Ecclestone and Mosley have presided over a vertiginous decline in Formula One’s credibility, on and off the track. So much time has been spent on out-smarting and wrongfooting opponents that the sport no longer has a basis of trust on which to run its affairs, with consequences that were all too apparent in the failure to resolve yesterday’s difficulty.
Richard Williams, writing in the Guardian, and if that seems scathing, perhaps you want to stop reading at this point. Not since 1994 has Formula One suffered such a severe and stinging rebuke at the hands of the press – and you can scarcely imagine what the headlines across the Atlantic read like.
Under the circumstances, evaluating the quality of the coverage of Formula One takes a back seat to measuring the extend of the damage this sordid episode has done to the sport’s credibility.
Many newspapers suggest that this is the beginning of the end for the sport – particularly the ‘popular press’ (no surprise there then). “Six bad – F1’s dead in the States” is The Sun’s death knell.
You might think The Star’s no less hysterical reaction, “Formula One did its best to commit suicide yesterday,” is nothing but tabloid hyperbole. But even the usually austere Independent has a similar analogy:
If you want to know where Formula One went in America yesterday, take a trip west on 16th Street, past the Indianapolis Motor Speedway, until you get to the Conkle Funeral Home.
Make no mistake: yesterday’s dismal six-car race has been a public disaster for the sport.
Significantly, not one of the major papers pins the blame on tyre company Michelin in the headlines, suggesting that many of the writers, most of whom have covered the sport for many years, agree with Richard Williams’ assertion that it is the governing body who have let the sport down.
Only the success of England’s cricketers serves to spare the blushes of the sport against the full onslaught of the press. All the same, at least half of the publications ran the reaction in their most prominent place for sports stories.

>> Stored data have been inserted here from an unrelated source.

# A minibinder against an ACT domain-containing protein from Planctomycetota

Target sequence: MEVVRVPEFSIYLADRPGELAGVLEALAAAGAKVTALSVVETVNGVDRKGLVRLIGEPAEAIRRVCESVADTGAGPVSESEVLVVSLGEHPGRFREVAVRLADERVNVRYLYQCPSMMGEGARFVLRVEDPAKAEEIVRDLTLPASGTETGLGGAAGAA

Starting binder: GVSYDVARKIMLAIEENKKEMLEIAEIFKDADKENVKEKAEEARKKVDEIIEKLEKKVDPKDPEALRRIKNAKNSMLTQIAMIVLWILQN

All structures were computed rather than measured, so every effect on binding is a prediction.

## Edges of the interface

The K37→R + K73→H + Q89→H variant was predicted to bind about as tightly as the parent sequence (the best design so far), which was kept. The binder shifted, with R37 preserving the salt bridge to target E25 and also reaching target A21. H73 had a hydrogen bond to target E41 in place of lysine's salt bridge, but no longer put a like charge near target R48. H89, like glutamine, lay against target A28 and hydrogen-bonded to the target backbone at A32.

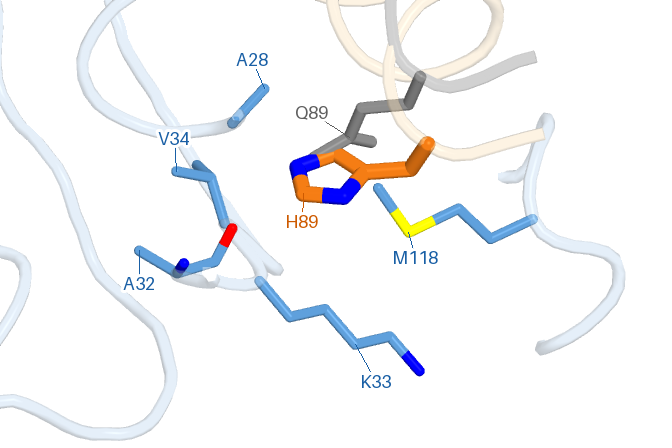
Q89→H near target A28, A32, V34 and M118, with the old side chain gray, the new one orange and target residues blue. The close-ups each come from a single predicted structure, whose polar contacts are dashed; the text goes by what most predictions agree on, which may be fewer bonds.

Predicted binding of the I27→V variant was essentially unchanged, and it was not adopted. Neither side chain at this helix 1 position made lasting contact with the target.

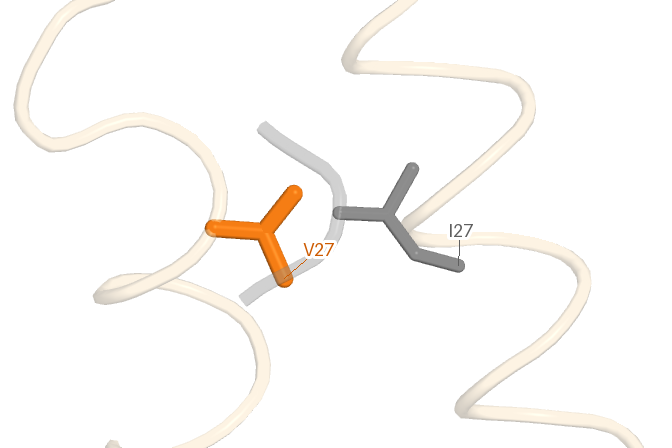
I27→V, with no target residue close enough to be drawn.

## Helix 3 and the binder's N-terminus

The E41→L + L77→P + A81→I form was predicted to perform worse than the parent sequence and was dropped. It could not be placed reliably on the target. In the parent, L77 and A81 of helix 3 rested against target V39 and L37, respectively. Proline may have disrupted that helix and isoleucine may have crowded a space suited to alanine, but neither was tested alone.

An exception are mid-level tabloids the Express and the Daily Mail. Indeed the latter, which can usually be relied upon to blow matters out of proportion a little more than its rivals, are relatively muted in their response. They did, however, reproduce an excellent photograph of Bernie Ecclestone as he braved the media pack yesterday.
Under the circumstances, British broadcasters ITV did a solid job reporting a complete non-event for nearly three hours.
Martin Brundle’s grid walk verged on the tragic and his exasperated tone as he almost began to berate an impotent Bernie Ecclestone as more camera crews gathered around them provided one of the defining moments of the whole sorry event.
Rather than patronise us by becoming overly engaged with the ‘race’ that unfolded, interviews with fans, drivers and all the significant personnel that were available were provided. When they get their act together, ITV can still broadcast Formula One as well as they ever did.
A shame the sport gave them nothing worthy of comment on Sunday.